— Task brief —
Begin at the first line of the records below and, please, give each line again exactly until the line with "In silico complex, binder" is included.

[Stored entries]
=-=-=

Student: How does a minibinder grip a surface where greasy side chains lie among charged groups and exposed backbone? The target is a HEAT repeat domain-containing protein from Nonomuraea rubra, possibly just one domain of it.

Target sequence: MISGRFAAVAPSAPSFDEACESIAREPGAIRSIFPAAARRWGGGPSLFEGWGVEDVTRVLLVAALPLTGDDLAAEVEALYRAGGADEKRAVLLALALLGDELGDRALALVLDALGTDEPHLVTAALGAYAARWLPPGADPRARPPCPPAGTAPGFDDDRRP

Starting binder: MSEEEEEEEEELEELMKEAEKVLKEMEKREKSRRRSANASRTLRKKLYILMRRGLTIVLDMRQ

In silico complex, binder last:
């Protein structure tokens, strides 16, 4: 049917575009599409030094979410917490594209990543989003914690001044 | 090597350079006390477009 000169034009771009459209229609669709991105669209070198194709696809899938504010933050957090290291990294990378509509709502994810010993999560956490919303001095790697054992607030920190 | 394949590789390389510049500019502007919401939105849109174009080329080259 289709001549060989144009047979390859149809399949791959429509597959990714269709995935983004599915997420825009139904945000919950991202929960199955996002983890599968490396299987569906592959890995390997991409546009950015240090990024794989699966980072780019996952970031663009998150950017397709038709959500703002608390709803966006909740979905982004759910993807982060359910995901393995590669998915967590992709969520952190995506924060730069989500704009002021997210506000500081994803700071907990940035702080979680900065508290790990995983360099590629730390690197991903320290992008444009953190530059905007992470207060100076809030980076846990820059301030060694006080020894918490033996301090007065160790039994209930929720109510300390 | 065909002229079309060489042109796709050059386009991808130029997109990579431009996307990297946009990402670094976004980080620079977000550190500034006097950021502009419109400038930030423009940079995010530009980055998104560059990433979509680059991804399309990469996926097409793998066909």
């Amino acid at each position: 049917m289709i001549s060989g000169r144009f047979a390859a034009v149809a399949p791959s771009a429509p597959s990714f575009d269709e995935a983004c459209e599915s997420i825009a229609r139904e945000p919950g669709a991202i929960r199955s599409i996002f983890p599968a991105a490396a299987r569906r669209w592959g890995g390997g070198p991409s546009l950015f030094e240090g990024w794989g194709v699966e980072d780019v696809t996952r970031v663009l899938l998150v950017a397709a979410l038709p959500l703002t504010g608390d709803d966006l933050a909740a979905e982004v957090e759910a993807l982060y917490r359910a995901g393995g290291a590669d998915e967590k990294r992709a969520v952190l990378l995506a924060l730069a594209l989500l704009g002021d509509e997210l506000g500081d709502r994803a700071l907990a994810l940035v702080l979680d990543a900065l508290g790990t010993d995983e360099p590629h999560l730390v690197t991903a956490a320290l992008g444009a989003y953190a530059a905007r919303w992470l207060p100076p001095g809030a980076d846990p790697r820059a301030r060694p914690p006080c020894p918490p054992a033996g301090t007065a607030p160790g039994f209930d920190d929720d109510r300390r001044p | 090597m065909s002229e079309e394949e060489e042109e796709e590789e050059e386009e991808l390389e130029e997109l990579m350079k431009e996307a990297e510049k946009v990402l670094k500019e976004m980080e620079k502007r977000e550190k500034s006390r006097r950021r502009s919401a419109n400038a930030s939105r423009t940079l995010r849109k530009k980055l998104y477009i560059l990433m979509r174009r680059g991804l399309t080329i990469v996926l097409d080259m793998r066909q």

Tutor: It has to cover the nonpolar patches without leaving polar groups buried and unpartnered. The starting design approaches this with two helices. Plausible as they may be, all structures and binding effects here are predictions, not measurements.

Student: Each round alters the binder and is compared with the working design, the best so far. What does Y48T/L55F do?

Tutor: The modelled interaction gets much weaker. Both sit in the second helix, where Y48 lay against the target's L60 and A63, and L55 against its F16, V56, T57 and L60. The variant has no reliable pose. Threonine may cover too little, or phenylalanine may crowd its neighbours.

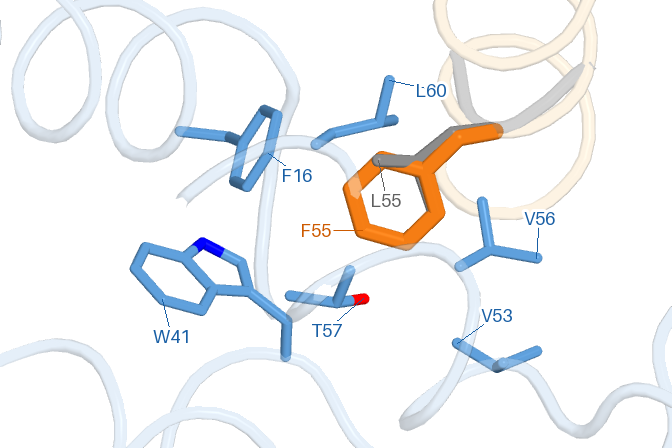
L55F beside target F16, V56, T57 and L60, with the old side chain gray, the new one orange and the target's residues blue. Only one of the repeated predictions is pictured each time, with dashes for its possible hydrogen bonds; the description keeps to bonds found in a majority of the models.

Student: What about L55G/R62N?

=-=-=

— Your solution —
Student: How does a minibinder grip a surface where greasy side chains lie among charged groups and exposed backbone? The target is a HEAT repeat domain-containing protein from Nonomuraea rubra, possibly just one domain of it.

Target sequence: MISGRFAAVAPSAPSFDEACESIAREPGAIRSIFPAAARRWGGGPSLFEGWGVEDVTRVLLVAALPLTGDDLAAEVEALYRAGGADEKRAVLLALALLGDELGDRALALVLDALGTDEPHLVTAALGAYAARWLPPGADPRARPPCPPAGTAPGFDDDRRP

Starting binder: MSEEEEEEEEELEELMKEAEKVLKEMEKREKSRRRSANASRTLRKKLYILMRRGLTIVLDMRQ

In silico complex, binder last:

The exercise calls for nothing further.